Только одна пуля (Злобин) - страница 29

— Это тот самый симпатичный капитан? — спросила Нина с интересом.

Маргарита Александровна снова пожала плечами:

— Теперь это не имеет значения. И вообще это глупо. Теперь мне некуда писать…

— Ты чересчур поспешно его осуждаешь. Он весьма симпатичный и поступил благородно. Он же не мог знать того, что случилось.

Маргарита Александровна не успела ответить: раздался звонок от дверей.

— Наверное, это Вера Федоровна, — быстро сказала Нина. — Я говорила ей, что ты сегодня выписываешься, но у нее как раз смена. Сиди, сиди, я открою.

Маргарита Александровна равнодушной рукой отбросила записку. Было слышно, как хлопнула входная дверь, послышался осторожный стук. Она машинально ответила.

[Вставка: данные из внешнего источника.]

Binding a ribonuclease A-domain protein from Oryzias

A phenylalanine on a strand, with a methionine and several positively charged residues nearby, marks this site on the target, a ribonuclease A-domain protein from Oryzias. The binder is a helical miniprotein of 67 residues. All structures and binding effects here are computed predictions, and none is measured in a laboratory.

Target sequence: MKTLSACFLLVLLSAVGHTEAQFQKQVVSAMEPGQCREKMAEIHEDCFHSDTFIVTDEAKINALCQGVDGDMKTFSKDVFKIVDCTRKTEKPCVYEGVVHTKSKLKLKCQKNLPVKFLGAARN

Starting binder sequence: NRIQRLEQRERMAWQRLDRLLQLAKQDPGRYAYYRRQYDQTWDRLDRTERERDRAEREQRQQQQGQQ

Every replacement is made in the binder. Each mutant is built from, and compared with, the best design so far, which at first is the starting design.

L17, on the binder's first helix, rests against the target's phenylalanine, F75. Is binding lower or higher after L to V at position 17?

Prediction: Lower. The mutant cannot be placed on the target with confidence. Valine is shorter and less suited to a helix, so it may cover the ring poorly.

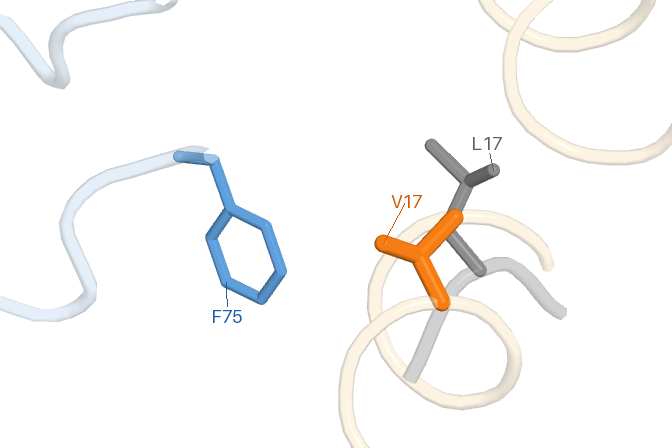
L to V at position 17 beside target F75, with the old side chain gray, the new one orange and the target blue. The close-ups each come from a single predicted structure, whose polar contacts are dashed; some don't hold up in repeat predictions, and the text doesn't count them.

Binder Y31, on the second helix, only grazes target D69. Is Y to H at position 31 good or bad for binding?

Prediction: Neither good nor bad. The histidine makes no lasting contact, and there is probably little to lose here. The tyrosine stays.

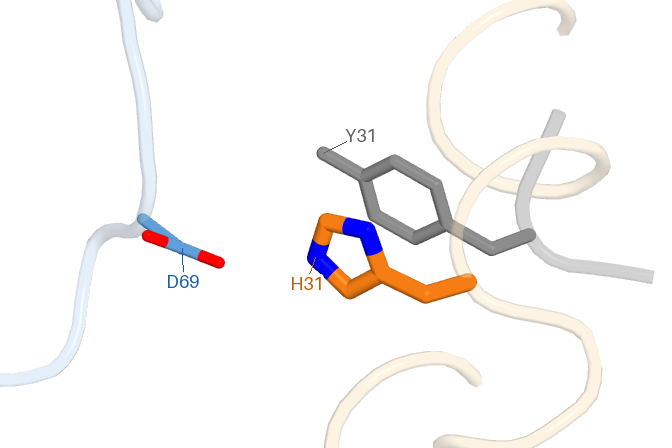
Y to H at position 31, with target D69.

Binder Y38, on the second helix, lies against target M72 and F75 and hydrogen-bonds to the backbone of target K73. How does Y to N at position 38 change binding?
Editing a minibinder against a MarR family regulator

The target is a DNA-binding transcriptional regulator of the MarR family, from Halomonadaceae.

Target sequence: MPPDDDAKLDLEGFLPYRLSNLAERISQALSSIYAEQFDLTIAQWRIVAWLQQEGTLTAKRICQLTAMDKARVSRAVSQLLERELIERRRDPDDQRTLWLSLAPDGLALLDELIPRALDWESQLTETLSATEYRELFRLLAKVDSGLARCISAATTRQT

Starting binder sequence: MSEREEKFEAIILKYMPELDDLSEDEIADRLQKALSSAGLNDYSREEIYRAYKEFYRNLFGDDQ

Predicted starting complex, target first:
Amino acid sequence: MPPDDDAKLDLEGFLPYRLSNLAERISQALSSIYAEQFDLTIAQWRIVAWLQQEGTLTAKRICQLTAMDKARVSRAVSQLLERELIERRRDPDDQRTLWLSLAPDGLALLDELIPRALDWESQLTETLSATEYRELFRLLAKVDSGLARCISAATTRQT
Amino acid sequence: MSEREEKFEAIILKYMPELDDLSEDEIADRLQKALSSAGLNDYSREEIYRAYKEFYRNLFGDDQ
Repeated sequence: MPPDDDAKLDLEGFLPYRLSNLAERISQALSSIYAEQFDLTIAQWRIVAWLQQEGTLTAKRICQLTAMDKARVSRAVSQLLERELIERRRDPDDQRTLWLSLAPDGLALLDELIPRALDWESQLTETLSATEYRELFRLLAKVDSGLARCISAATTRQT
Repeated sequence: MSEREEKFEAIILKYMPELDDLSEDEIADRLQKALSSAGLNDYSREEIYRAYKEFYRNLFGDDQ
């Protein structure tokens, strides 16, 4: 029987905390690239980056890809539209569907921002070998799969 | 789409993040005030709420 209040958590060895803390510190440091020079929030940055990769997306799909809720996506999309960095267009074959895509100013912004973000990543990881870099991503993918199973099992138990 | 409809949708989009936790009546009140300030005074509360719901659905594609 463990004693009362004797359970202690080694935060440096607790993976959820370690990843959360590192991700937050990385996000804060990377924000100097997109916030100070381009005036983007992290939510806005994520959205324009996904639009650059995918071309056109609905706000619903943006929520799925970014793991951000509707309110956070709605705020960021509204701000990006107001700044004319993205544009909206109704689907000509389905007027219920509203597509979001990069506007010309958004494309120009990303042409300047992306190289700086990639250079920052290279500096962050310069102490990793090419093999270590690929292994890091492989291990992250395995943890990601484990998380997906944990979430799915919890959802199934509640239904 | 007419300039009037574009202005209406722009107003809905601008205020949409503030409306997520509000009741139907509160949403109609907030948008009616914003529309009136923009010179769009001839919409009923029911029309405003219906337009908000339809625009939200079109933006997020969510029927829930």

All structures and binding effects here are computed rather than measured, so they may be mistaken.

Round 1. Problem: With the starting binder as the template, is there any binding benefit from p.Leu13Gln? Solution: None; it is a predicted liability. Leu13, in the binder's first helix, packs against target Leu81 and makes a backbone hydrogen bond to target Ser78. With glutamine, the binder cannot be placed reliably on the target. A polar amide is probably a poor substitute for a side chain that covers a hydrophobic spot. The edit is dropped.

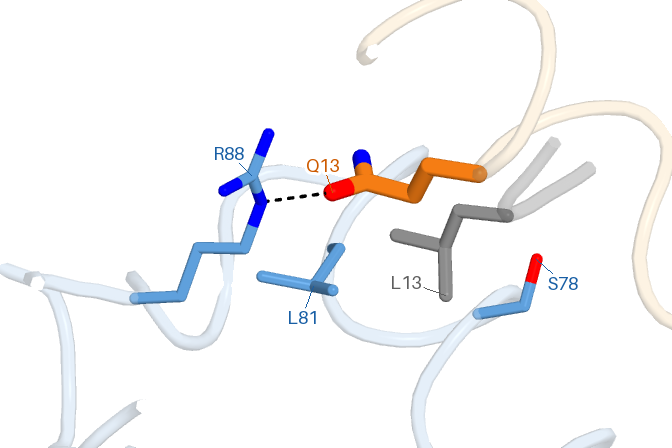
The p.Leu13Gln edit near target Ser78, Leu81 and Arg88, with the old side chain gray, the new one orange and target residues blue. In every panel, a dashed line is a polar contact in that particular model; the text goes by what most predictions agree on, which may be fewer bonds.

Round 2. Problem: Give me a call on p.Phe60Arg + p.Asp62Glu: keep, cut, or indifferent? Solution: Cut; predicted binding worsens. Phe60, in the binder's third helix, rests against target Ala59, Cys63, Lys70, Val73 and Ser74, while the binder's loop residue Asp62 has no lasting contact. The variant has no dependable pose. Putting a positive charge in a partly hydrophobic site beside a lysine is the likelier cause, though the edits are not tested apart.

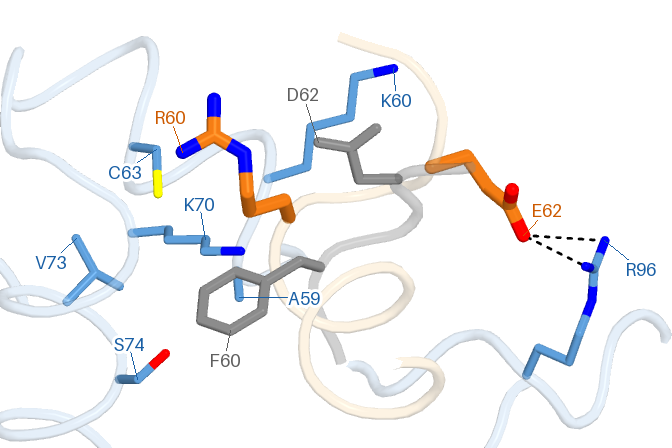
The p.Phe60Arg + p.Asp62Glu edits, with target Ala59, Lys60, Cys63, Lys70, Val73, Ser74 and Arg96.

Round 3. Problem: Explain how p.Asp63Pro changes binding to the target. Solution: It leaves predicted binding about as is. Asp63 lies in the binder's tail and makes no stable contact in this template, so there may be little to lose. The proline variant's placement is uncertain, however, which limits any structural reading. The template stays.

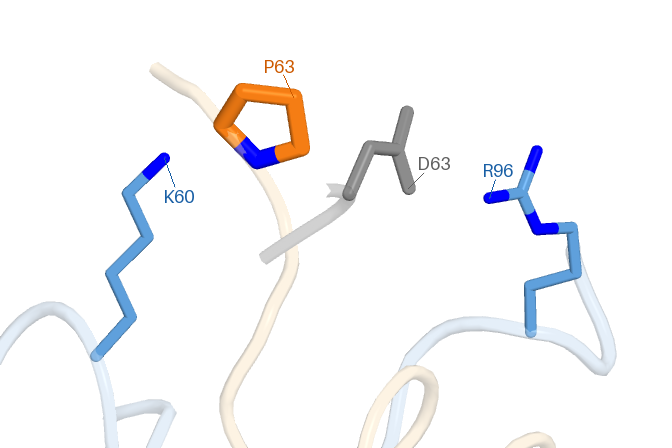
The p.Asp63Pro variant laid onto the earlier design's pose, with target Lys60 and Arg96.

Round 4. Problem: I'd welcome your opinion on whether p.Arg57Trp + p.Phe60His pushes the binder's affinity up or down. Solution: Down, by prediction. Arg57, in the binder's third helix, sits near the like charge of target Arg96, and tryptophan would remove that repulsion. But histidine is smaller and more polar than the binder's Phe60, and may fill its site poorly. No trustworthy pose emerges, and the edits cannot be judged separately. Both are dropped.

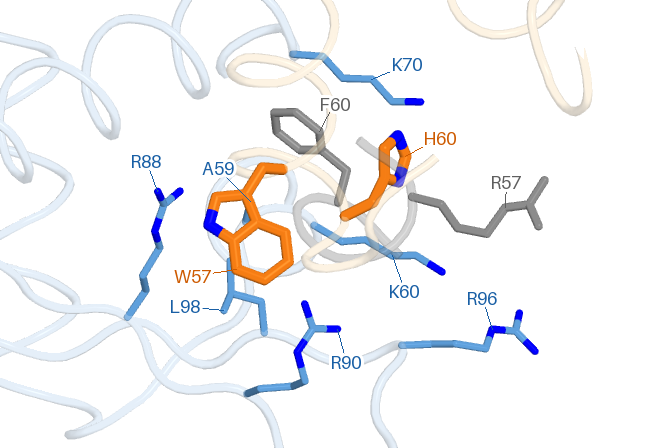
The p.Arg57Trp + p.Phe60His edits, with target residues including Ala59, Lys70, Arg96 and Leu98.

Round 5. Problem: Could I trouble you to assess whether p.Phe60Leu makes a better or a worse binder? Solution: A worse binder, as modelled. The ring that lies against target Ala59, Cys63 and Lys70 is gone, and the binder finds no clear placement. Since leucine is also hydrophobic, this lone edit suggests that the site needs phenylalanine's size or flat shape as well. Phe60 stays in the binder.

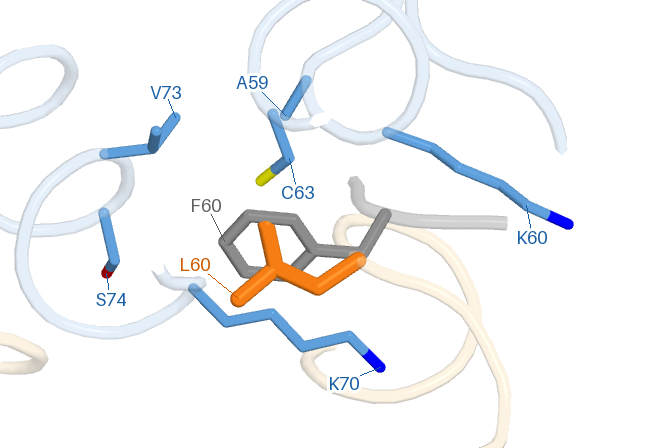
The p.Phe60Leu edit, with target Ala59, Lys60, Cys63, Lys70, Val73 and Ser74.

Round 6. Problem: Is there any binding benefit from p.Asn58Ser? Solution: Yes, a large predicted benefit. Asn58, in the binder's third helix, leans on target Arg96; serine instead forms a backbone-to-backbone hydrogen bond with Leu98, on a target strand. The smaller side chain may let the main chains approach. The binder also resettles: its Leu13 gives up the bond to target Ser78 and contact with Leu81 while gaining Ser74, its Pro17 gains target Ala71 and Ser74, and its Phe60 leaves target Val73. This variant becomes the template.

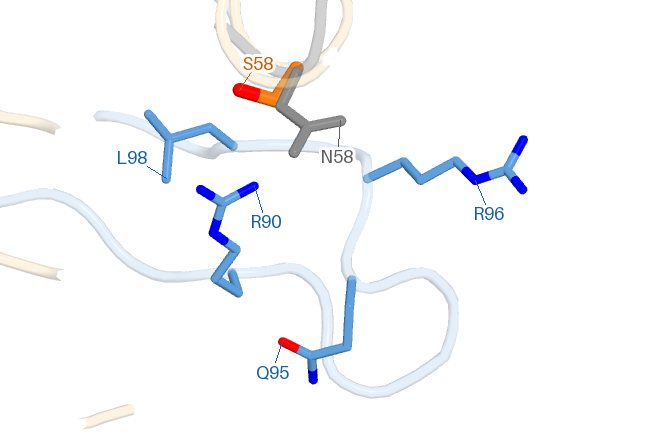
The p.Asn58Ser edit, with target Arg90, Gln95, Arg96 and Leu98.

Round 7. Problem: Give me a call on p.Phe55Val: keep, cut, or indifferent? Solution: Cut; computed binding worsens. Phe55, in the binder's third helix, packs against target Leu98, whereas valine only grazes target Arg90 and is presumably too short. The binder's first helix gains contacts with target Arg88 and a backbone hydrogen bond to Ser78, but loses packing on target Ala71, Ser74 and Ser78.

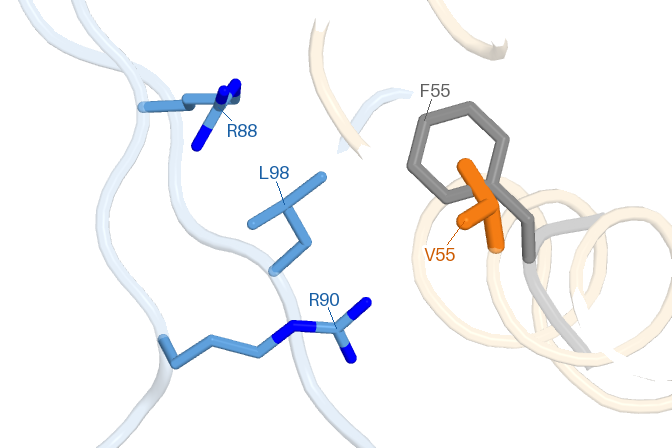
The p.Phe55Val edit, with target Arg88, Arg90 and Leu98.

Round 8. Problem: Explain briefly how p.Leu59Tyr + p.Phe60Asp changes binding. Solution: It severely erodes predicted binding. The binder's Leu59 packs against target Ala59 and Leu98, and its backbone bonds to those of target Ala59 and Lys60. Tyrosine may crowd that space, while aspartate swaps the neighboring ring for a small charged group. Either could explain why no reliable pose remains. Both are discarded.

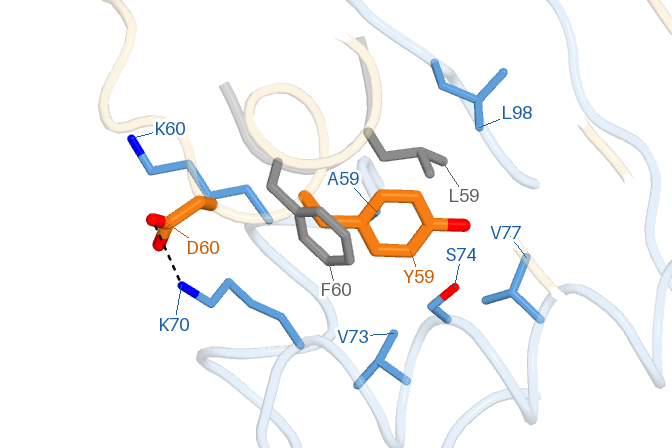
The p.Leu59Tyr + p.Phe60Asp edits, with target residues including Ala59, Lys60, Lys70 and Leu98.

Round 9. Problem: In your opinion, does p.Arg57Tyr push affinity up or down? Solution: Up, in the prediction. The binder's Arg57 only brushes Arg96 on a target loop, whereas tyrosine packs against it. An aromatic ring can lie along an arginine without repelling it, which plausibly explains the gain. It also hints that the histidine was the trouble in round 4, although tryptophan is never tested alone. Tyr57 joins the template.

Дверь отворилась. Сначала в комнату просунулся грубый, истерзанный пространством чемодан, а следом за ним и его начинающий тучнеть владелец.

— Не ждали? — сказал Павел Борисович. — Горячий привет из солнечной Ферганы. Не хотите ли дыньки?

10

— А как его убило, пулей или бомбой?

— Пулей, сынок, обыкновенной пулей. Весной капитан приезжал оттуда, рассказывал обстоятельства.

— Если пулей, то, интересно, какого калибра? И сразу или не сразу? Я этого капитана видел, дверь ему открывал… Жалко, не удалось поговорить как следует: страшно ли на войне, когда убивают?

— Он ведь живой, не знает того.

— Интересно все-таки было спросить: какой калибр всего страшнее?

— Мертвому-то все равно, сынок.. Мертвый уже ничего не скажет, а за него спросится.

— Я знаю, страшнее всего атомная бомба, которую сбросили на Хиросиму. От нее уж никуда не денешься, такой огонь.

— На войне всякая смерть огнеродная.

— А такой вопрос, тетя Вера, вы не знаете? Дядя Володя убил хоть одного немца на войне? Он вам не сообщал?

— Нет, Вовочка, не скажу. Кто ж о таких вещах про себя писать решится? Посмотри на буфете, который час теперь?

— Я посчитал, тетя Вера. Если бы каждый красноармеец убил хотя бы по одному немцу, то войны давно бы не было.

— Война кончилась, Вовочка, зачем теперь считаться. Немцам сейчас тоже, верно, несладко, пусть и живые. Посмотри там, сколько уже времени. Что-то у меня глаза нынче устали.

— Жалко, что я не успел подрасти. Хотел бежать на фронт сыном полка, да Петька не согласился на пару.

Тут самое время сделать небольшую паузу, чтобы вспомнить случай на тему «не успел подрасти». Давно я порывался рассказать об этом эпизоде, да все не находилось повода и места. А случай был чрезвычайный. И он тотчас вспомнился мне, едва одиннадцатилетний Вова, дитя войны и в то же время сирота ее, произнес свои разнесчастные слова.

Итак, произошло это той же осенью сорок пятого года в Москве, на территории Литературного института имени А. М. Горького, куда мы, тогдашние студенты, съехались после войны со всех фронтов и даже из тыла. Нывшие мои однокашники, которые сейчас чуть не в полном составе плодотворно трудятся в современной литературе, не дадут мне соврать, что данный случай действительно имел место осенью сорок пятого в Литинституте.